Using a pair of film directors -- Guillaume Canet and Emir Kusturica -- as his stars, Carion retells a true lost chapter of Cold War chess playing during the Reagan years. Unsurprisingly, the black/white worldview of Ronald Reagan and his administration is the least sophisticated part of the story -- and the most costly.

Though the film skips from Russia to France to Washington, D.C., and back again, the real focus is in Moscow, where a French businessman named Pierre (Canet) finds himself pressed into service by his boss, who has ties to the French equivalent of the CIA. But because Pierre himself is just a business executive working in Moscow, he seems to be the perfect choice when a high-level Russian KGB official named Sergei Gregoriev (Kusturica) makes contact with the French and offers to share secrets.

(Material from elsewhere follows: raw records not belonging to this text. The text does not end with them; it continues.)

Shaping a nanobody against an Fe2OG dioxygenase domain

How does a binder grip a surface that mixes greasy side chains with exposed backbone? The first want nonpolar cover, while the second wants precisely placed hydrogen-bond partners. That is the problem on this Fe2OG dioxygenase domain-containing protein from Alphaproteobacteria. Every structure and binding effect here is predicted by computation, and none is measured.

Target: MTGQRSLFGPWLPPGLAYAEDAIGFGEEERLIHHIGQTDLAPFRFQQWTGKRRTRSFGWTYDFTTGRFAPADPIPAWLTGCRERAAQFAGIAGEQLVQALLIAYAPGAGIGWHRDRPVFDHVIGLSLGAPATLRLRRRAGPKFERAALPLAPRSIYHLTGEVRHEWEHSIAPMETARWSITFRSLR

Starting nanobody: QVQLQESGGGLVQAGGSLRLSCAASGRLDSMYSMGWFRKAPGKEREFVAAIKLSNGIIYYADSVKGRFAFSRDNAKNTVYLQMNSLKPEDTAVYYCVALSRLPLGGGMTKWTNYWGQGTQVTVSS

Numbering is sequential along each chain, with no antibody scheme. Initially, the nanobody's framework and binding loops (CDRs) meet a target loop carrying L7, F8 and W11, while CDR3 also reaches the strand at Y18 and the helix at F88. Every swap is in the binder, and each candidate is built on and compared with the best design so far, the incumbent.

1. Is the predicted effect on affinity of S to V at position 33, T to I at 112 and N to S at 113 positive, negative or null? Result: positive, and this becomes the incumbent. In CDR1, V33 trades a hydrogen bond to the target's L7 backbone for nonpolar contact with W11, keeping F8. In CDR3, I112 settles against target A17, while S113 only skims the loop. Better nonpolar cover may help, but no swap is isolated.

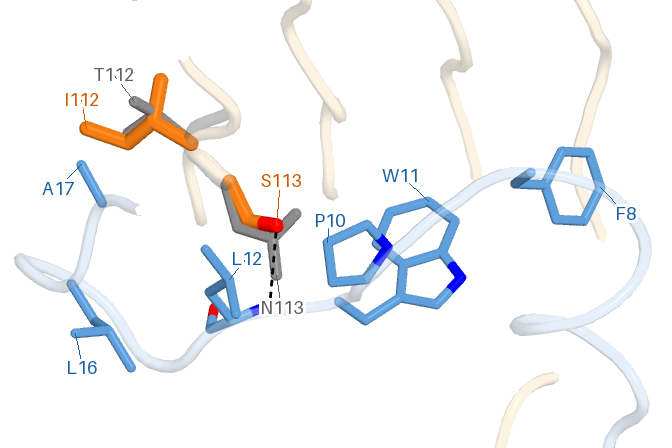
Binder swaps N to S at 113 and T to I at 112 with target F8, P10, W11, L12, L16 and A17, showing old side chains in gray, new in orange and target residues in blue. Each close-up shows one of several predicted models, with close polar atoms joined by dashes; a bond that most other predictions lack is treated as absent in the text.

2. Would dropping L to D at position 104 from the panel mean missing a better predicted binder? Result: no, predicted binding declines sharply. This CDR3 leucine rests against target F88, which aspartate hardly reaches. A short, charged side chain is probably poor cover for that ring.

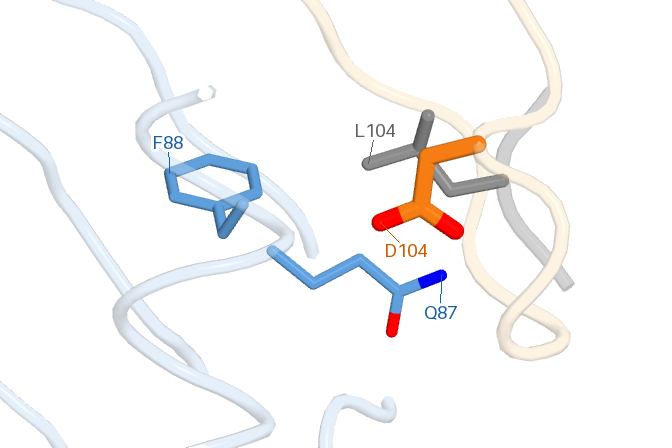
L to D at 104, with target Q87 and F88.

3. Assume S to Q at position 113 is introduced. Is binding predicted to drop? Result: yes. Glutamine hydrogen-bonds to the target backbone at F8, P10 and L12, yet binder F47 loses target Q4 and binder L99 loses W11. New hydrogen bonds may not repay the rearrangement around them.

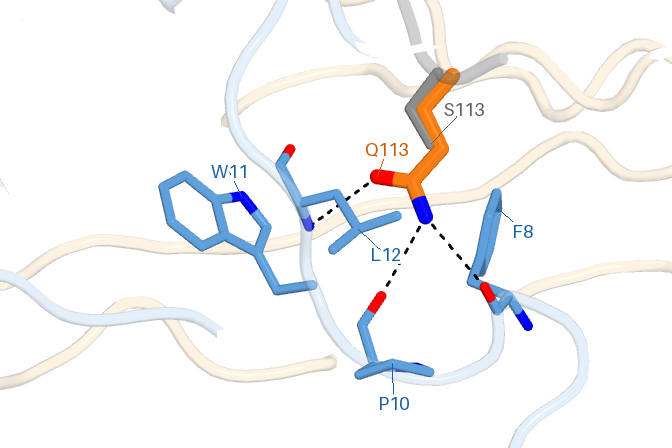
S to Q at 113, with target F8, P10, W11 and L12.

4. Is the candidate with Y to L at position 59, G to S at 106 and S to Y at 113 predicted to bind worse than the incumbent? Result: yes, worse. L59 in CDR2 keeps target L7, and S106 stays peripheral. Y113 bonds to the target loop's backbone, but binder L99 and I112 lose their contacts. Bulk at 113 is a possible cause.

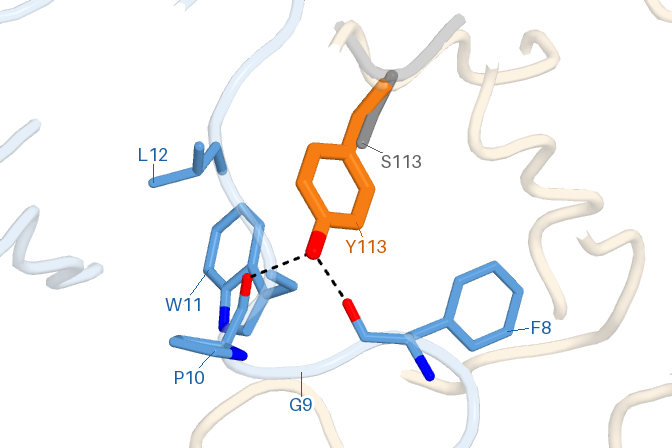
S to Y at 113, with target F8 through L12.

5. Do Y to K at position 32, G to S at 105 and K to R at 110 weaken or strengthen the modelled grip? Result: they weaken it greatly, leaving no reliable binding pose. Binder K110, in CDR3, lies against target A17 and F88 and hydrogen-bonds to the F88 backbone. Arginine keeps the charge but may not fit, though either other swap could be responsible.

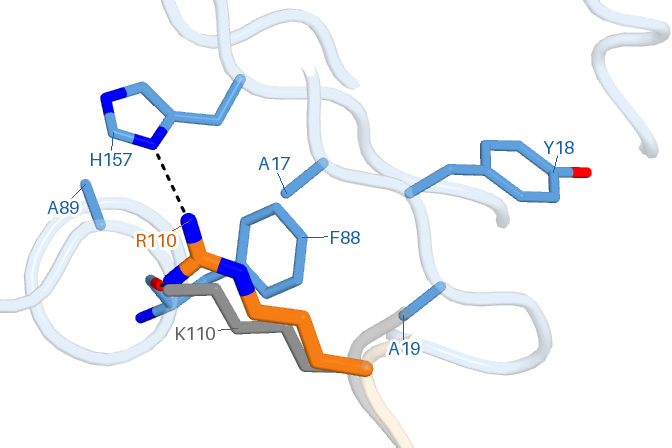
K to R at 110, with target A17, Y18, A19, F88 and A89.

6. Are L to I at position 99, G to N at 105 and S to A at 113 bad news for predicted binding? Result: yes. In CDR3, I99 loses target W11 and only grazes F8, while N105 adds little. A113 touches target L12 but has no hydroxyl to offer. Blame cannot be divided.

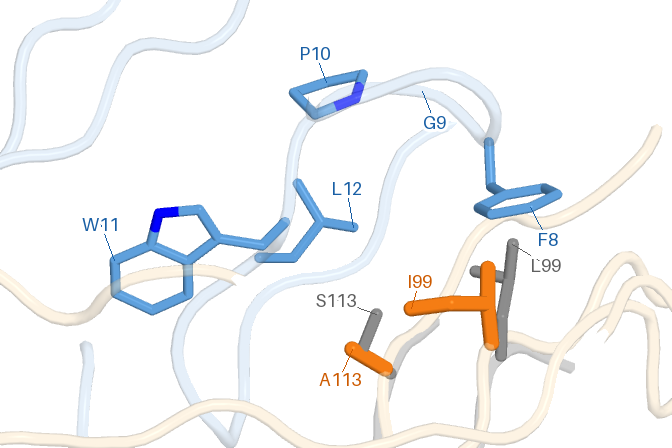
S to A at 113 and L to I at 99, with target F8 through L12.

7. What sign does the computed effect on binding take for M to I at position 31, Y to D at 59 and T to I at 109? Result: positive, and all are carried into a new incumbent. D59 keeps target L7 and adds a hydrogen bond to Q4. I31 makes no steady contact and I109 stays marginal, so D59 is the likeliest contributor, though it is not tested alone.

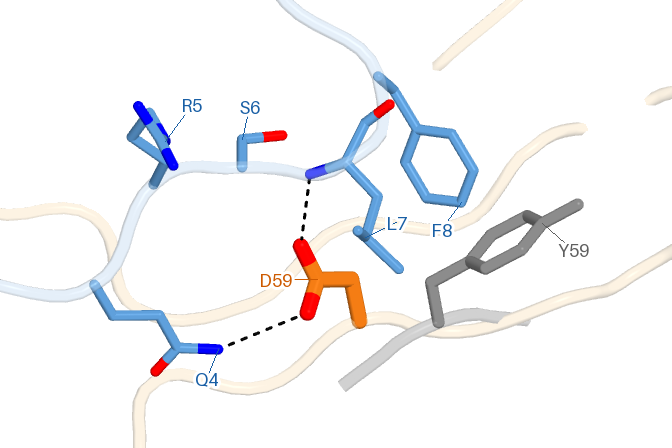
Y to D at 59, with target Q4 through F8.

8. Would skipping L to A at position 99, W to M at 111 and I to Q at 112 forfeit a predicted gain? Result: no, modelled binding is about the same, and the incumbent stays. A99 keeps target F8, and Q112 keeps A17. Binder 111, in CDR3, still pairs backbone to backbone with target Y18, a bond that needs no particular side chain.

Given the code name Farewell, Sergei is a bear of a man with a pumpkin-sized head and the world's saddest eyes. He's married, with a teenage son with whom he can't seem to communicate -- and he's got a lover (Dina Korzun) who also works with him.

Sergei doesn't want to defect or make a deal. Rather, he wants to help ease the tension between the U.S. and the USSR, the country that Reagan has christened "the evil empire" in his typical reductionist thinking. Sergei knows that, in fact, the Soviets don't pose nearly the threat that the Americans think -- and he offers to provide documents that make that clear, in hopes of alleviating Cold War tensions.

His go-between is Pierre, a French businessman with no interest in politics, espionage or anything beyond perhaps winning a promotion that will get him out of Russia and posted to New York. But he is beguiled by Sergei , who sees his mission as a romantic one, offered with a pure heart and an affection for his country that includes a critical eye for the way that Leonid Brezhnev is running things.

Carion's script bounces back and forth between the encounters between Sergei and Pierre in Russia and the maneuvering that goes on between the French CIA, the American CIA, newly elected French president Francois Mitterand (who Reagan decries as a socialist -- gee, that sounds familiar) and Reagan himself (played ably, without doing an impersonation, by Fred Ward).

It is a romantic vision built by Sergei, who believes he can change the world by allowing a little sunshine into the world's perception of his government. But the human-scale exchanges between Sergei and Pierre ultimately are undermined by Reagan's ham-handed handling of a situation he either doesn't understand or refuses to see in any but the most political of perspectives. Either way, he can only make things worse.

Kusturica gives an incredibly soulful performance as a man of great strength and skill who has finally decided to take matters into his own hands. His doleful eyes reflect great melancholy for a world he dreams of but ultimately knows he won't live to see. By contrast, Canet is appealingly normal, an ordinary guy caught up in an international plot that has him working in the deep end, far out of his own depth.

Tense, tough and touching, Farewell is a sleeper in this summer of bombastic special effects. It's a film that deserves to be widely seen and appreciated by an audience that doesn't require an explosion every 10 minutes to hold its interest.